The numbers are clear: 2 of 2 cities beat the national cost-of-living benchmark of 111. Las Vegas stands out at 99 on the index, with rent of $1,695/month and household income of $70,723. Assembled from 2026 Census, Zillow, and BLS data (that's pre-tax, of course).
What does daily life actually cost in Las Vegas? Start with the 29% rent-to-income ratio — tight but manageable for most households. And more often than not, on the category level, Housing (index 99) is where the real savings show up, while Healthcare (index 100) is the line item most likely to surprise newcomers. Income at $70,723 and homes at $422,842 round out a profile that ranks #1 for clear reasons.
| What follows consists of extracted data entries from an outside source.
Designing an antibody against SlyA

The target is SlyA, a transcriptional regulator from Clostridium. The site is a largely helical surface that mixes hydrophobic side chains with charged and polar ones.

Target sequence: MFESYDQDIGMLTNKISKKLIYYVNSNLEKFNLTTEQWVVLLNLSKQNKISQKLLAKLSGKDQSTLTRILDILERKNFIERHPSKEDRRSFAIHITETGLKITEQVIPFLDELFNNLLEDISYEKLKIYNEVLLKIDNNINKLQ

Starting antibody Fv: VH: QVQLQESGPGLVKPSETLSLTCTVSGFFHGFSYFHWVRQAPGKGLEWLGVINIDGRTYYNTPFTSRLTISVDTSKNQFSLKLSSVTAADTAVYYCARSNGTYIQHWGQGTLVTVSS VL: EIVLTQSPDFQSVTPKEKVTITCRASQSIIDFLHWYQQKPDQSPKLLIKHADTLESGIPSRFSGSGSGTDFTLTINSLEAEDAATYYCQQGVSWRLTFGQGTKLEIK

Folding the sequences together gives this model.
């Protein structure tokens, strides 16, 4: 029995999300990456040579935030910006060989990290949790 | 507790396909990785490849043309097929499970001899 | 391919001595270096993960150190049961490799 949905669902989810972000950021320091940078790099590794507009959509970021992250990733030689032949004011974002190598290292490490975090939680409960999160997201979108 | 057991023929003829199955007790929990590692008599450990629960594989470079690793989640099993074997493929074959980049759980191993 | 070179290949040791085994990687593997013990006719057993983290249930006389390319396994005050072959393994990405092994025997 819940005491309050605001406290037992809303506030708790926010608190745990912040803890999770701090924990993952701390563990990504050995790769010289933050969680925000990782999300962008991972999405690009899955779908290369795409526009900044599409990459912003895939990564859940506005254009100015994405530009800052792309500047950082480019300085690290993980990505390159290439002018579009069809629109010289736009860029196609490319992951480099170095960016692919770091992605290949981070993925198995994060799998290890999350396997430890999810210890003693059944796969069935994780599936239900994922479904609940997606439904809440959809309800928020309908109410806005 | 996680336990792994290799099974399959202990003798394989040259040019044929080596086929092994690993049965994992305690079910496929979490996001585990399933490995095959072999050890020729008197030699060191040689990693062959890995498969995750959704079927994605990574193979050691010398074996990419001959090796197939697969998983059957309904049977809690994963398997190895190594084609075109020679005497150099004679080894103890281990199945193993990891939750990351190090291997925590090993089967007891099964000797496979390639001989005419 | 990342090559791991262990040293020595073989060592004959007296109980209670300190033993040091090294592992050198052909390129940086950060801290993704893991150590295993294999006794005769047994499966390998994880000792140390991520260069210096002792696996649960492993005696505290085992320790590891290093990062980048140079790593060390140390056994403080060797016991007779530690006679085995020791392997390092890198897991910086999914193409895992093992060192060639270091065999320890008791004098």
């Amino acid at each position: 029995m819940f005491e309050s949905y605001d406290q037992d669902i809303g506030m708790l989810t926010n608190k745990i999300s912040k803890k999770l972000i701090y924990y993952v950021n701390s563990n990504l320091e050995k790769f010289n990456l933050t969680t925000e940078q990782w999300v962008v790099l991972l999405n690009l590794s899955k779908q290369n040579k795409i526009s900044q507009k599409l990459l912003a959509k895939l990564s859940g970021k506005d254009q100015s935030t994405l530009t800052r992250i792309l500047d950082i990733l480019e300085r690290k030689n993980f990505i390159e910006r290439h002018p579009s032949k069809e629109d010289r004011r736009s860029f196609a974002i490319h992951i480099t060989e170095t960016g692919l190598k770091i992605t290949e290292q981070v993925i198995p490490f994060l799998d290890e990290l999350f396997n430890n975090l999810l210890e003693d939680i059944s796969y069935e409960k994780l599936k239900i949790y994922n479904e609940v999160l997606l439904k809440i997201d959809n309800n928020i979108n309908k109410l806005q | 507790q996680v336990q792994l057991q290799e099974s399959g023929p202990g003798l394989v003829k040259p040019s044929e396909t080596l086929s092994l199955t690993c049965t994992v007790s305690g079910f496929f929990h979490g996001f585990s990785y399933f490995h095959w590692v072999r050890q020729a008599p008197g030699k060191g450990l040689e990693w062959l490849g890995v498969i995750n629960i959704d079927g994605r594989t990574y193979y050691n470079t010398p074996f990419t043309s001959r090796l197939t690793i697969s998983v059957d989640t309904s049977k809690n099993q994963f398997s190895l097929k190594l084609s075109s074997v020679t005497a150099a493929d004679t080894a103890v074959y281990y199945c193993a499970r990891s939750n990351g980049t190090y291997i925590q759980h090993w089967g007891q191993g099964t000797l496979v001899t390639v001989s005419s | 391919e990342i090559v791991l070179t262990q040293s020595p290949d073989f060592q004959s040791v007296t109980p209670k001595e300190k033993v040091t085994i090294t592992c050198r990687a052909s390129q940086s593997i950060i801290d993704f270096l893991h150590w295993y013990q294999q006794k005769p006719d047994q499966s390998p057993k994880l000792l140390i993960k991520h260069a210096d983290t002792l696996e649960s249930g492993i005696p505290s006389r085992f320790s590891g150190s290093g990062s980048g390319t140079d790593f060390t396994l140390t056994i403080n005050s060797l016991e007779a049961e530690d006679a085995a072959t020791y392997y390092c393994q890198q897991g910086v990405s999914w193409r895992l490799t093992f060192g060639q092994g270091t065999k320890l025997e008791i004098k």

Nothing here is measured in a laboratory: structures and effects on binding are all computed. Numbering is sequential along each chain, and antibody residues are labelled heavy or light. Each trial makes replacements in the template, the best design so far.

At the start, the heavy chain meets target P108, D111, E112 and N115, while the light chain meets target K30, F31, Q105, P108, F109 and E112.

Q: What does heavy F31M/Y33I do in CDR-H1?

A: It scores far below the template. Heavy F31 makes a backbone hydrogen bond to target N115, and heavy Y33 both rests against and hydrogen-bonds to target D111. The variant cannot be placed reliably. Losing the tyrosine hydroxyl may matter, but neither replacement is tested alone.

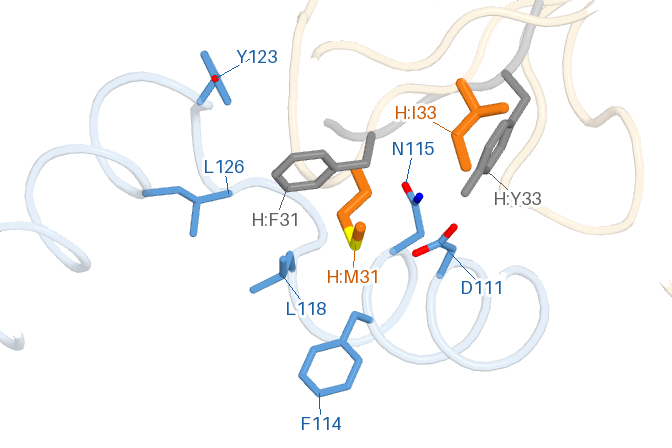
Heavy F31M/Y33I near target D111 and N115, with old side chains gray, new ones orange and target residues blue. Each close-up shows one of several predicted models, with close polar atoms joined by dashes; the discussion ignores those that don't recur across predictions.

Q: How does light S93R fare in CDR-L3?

If you're ready to act on this, three things to do next: 1) Click into the city pages for the top 3 and check rent trends — direction matters more than the snapshot. 2) Run your income through the salary calculator for a personalized cost comparison. 3) Compare your top two picks head-to-head on our comparison page. The data is here; the decision is yours. That's not nothing.
#1 Ranked: Las Vegas, NV — cost index 99, rent $1,695/mo, income $70,723
2 of 2 cities come in below the national cost-of-living average of 111
Data sourced from Census Bureau, Zillow, BLS, and Tax Foundation — current as of 2026
| Rank | City | Cost Index | Median Rent | |
|---|---|---|---|---|
| 1 | Las VegasNV | 99 | $1,695 | Details |
| 2 | MemphisTN | 72 | $1,234 | Details |
660,929 residents · Nevada
Here's Las Vegas by the numbers — and there's a lot to like (and a little to watch). Cost index: 99. Rent: $1,695/month — not a number you see very often, by the way — . Income: $70,723/year. Home price: $422,842. Population: 660,929. The strongest category is Housing at 99; the most expensive is Healthcare at 100. Translate that rent to annual numbers, and residents are saving renters $2,400 per year vs. the national median. If two cities have the same income, this cost gap is the tiebreaker (your mileage may vary — literally).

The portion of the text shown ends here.